First, please use code tags when posting code. See
http://www.cplusplus.com/articles/jEywvCM9/
Your code (and some whitespace) in tags:
1 2 3 4 5 6 7 8 9 10 11 12 13 14 15 16 17 18
|
#include <iostream>
using namespace std;
int main()
{
double i, n, sum=0, k=2, l=3, h=1;
cout << "Give the number n: \n";
cin >> n;
for ( i=1; i <= (3*n-2)/(3*n-1)*(3*n); i++ )
{
sum += h/(k*i);
h = h+3;
k = k+3;
l = l+3;
}
cout << "The sum of the numeric series is: " << sum;
return 0;
}
|
Okay, how many terms does the serie have?
Lets test:
On n==1, the last term is 1/(2*3). That is also the first term! One term in total.
On n==2, the last term is 4/(5*6). That is also the second term! Two terms in total.
Do you notice where this leads to?
There are n terms. Can you think of a much simple loop condition that gives you correct amount of terms?
Look at the equation on line 11. Is it an l or i in there? Which should it be?
Names of variables can be clear and descriptive, or mysterious and easy to typo.
You declare all variables in one statement.
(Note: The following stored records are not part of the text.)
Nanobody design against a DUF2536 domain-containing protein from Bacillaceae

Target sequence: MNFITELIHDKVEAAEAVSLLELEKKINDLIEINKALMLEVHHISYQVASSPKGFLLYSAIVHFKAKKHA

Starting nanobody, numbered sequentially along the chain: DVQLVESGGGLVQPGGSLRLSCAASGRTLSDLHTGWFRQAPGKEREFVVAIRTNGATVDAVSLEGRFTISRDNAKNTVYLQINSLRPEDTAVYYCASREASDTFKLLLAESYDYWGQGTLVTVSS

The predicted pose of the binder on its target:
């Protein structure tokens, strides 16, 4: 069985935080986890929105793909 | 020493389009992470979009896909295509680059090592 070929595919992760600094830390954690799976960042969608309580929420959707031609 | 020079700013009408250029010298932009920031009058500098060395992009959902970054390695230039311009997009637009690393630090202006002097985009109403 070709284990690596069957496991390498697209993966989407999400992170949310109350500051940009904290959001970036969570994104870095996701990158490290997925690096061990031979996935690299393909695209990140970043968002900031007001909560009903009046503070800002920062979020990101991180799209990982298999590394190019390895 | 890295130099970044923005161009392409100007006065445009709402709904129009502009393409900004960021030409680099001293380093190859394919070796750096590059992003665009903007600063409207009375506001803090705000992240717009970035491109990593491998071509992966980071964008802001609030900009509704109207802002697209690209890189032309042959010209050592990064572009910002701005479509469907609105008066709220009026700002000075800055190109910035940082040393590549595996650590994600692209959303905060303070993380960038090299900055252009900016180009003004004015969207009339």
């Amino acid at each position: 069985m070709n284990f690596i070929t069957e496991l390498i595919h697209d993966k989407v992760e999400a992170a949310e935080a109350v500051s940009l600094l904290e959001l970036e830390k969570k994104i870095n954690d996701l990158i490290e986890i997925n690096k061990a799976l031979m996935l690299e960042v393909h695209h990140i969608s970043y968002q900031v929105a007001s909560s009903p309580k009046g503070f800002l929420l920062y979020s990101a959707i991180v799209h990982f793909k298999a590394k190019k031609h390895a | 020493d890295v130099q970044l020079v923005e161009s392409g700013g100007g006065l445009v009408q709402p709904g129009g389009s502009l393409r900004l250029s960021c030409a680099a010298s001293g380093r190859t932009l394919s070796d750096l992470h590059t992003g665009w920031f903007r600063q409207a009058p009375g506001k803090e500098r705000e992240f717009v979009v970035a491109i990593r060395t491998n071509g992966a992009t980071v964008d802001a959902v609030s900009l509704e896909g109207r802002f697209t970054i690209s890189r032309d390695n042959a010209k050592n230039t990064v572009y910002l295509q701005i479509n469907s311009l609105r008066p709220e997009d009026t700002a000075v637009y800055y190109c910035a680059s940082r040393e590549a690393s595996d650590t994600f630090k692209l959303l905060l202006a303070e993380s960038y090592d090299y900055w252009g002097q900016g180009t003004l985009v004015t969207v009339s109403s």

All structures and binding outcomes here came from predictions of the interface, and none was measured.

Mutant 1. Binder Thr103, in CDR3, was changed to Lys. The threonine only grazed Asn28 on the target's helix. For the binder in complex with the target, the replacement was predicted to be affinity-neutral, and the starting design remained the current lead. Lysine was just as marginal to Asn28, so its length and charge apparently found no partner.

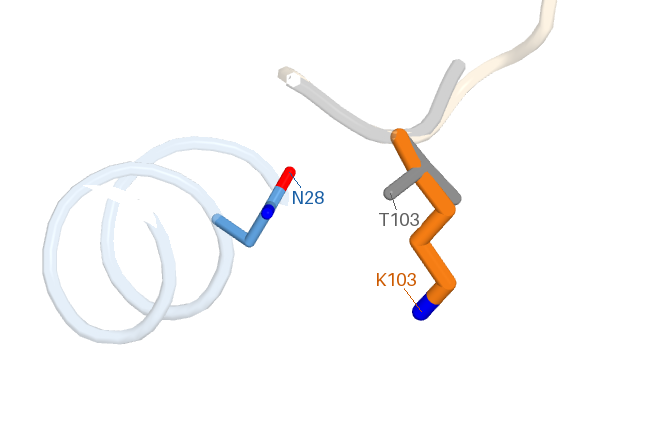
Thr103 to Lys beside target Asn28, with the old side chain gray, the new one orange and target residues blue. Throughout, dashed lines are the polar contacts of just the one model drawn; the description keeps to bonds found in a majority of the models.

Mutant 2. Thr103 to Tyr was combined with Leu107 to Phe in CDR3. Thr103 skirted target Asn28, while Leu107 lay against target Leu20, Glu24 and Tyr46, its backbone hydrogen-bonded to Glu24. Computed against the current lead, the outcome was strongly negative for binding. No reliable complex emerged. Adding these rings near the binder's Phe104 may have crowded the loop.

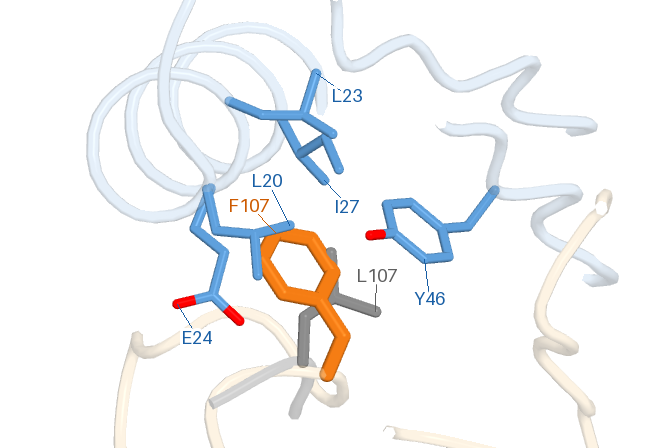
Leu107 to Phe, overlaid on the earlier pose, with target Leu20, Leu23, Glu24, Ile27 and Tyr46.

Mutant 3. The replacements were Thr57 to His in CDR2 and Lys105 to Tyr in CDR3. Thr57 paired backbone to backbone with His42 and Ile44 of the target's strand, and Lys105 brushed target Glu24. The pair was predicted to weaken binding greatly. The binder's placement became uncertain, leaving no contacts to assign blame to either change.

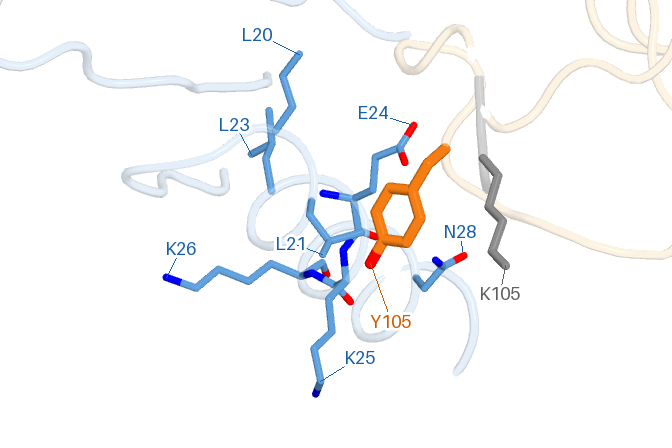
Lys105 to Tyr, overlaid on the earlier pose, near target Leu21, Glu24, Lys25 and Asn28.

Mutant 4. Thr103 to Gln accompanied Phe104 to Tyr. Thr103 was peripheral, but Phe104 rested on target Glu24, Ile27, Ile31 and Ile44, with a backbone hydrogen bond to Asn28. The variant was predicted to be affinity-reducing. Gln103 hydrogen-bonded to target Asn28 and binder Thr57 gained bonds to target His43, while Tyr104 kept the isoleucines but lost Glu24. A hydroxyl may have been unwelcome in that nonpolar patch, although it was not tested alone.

It is legal and compact, but can lead to errors.
You do use double values for everything. The division and sum do have to operate on floating point type (double), but the loop counter and h,k,l would be better as integers. Integers are exact, while floats are not always what we think them to be.
Have you seen:
1 2 3
|
int h=1,k=2,l=3;
double sum=0;
sum += static_cast<double>(h) / (k*l);
|
We convert the h into double value on the fly and that forces the entire division to use floating point math, but the h,k,l remain integers.
One could do the conversion differently:
1 2 3 4 5 6 7
|
int w;
double sum=0;
int z = 3*w;
int y = z-1;
double x = z-2
sum += x / (y*z);
|
What if the user gives 3.14 for n? How about -8? Or 0?
If n is integer, then the first won't be a problem; only the '3' is used.
The loop condition saves us from values <1, does it not?